The Court’s findings of fact also revealed that Maconachy had intentionally attempted to conceal his hiring of family members by falsifying time records which were submitted for review by Carco’s hierarchy, and found that Carco was entitled to damages based upon the falsification of the time records.
In sum, the Court concluded that “despite the many directives he received, Maconachy never implemented the sales plan”xvii and MMI’s “business was failing from a lack of management and the absence of any good faith effort to follow corporate directives [regarding sales and expense reduction].”xviii The Carco Court essentially concluded that Maconachy’s disloyalty was all-encompassing; the corresponding array of damages was devastating to the defendant.
Counsel’s initial analysis of the potential damages in employee disloyalty claims serves as the keystone to the prosecution or defense of such claims. Any analysis must begin with a complete command of the events which occurred during the employee’s tenure of employment so that counsel can evaluate whether broad-based damages are viable.

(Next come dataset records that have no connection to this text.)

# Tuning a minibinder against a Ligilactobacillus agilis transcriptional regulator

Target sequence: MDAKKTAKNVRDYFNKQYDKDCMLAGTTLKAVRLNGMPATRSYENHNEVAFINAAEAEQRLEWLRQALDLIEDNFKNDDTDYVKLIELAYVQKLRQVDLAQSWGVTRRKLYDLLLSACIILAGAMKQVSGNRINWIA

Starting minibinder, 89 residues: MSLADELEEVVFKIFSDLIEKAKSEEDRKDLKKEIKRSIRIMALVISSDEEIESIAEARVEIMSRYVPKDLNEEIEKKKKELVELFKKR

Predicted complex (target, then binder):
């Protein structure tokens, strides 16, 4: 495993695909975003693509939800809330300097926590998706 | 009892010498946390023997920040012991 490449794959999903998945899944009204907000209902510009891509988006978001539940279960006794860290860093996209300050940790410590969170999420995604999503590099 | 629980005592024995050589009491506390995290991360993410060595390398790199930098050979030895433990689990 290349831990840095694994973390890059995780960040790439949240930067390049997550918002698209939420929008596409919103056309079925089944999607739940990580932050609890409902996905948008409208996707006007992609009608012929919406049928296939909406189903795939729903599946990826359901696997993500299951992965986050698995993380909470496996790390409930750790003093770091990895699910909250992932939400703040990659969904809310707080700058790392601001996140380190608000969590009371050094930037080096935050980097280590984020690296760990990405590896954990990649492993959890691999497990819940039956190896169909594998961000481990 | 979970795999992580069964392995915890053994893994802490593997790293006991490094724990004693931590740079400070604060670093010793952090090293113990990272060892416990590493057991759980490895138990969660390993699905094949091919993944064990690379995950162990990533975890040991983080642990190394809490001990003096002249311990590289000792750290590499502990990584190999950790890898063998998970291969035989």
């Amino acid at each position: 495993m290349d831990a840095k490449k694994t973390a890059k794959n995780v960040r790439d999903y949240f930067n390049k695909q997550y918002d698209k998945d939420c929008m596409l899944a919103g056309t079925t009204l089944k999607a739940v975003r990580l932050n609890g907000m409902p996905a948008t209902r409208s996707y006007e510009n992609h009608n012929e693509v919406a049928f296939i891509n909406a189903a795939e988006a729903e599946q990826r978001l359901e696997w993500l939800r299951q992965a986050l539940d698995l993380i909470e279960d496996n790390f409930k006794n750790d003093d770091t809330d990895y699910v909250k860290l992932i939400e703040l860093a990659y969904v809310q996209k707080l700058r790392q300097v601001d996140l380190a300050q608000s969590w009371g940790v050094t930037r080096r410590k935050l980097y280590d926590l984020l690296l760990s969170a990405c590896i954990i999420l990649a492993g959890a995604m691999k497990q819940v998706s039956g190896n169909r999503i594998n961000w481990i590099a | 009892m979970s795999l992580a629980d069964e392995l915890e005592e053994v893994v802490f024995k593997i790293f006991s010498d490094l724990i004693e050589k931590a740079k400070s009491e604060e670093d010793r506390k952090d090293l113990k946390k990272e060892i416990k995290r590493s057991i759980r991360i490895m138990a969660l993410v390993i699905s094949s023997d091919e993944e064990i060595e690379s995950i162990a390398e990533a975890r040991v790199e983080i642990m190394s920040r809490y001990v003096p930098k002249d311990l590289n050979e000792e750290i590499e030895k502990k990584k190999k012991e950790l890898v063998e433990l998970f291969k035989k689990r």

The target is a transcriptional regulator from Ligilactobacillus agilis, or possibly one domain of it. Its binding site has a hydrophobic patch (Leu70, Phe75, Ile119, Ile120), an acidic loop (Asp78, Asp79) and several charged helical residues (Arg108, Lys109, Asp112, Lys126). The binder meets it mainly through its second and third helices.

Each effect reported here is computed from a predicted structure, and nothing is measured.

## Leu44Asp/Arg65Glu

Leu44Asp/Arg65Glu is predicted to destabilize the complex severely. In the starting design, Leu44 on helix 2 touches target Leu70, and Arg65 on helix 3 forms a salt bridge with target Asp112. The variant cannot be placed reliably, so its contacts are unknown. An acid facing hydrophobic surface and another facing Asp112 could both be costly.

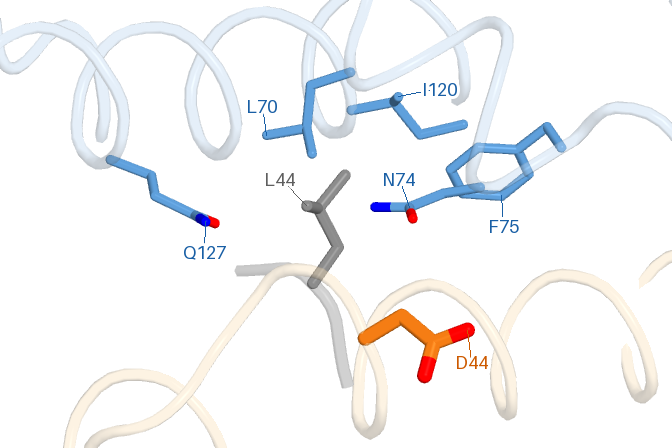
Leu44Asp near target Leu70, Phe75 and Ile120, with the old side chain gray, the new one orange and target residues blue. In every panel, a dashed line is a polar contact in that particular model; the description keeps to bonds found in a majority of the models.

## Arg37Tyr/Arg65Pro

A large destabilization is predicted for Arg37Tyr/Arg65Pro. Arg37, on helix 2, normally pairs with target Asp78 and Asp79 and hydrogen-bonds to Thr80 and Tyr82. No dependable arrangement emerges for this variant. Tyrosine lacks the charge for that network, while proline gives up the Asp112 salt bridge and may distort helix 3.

i 30 FPS Production Inc. v. Livolsi, 68 A.D.3d 1101, 891 N.Y.S.2d 162 (2nd Dep’t 2009).
ii 100 A.D.2d 81, 474 N.Y.S.2d 281 (1st Dep’t 1984).
iii Id., at 88, 285-86.
iv 306 N.Y. 172 (1954).
v 100 A.D.2d 81, at 91, 474 N.Y.S.2d 281, at 287 (1st Dep’t 1984).
vi 302 A.D.2d 107, 756 N.Y.S.2d 209 (2nd Dep’t 2002).
vii Id., at 113-14, at 214.
viii “[A] plaintiff who proves a breach of contract may recover lost profits contract only by showing: (1) that the damages were caused by the defendant's breach; (2) that the lost-profit damages are ‘capable of proof with reasonable certainty;’ and (3) that such damages were ‘fairly within the contemplation of the parties to the contract at the time it was made.’ ” Spherenomics Global Contact Ctrs. v. Customer Corp., 427 F.Supp.2d 236, 251 (E.D.N.Y. 2006) (quoting Kenford Co., Inc. v. County of Erie, 67 N.Y.2d 257, 261, 502 N.Y.S.2d 131 (1986)).
ix 302 A.D.2d 107, at 114-15, 756 N.Y.S.2d 209, at 215 (2nd Dep’t 2002).
x 644 F.Supp.2d 218 (E.D.N.Y. 2009).
xi According to the Court, Carco considered Murphy and Maconachy to be so essential to the purchase that it required each of them to sign “unusually long” employment agreements of eight years, a period of time which coincided with Carco’s repayment term of a bank loan obtained to acquire MMI.
xii 644 F.Supp.2d 218, 233 (E.D.N.Y. 2009).
xiv Although MMI West was profitable between 2003 through Maconachy's termination in December 2005, the court found that such profitability was due to other measures not attributable to Maconachy's actions.
xv 644 F.Supp.2d 218, 243 (E.D.N.Y. 2009).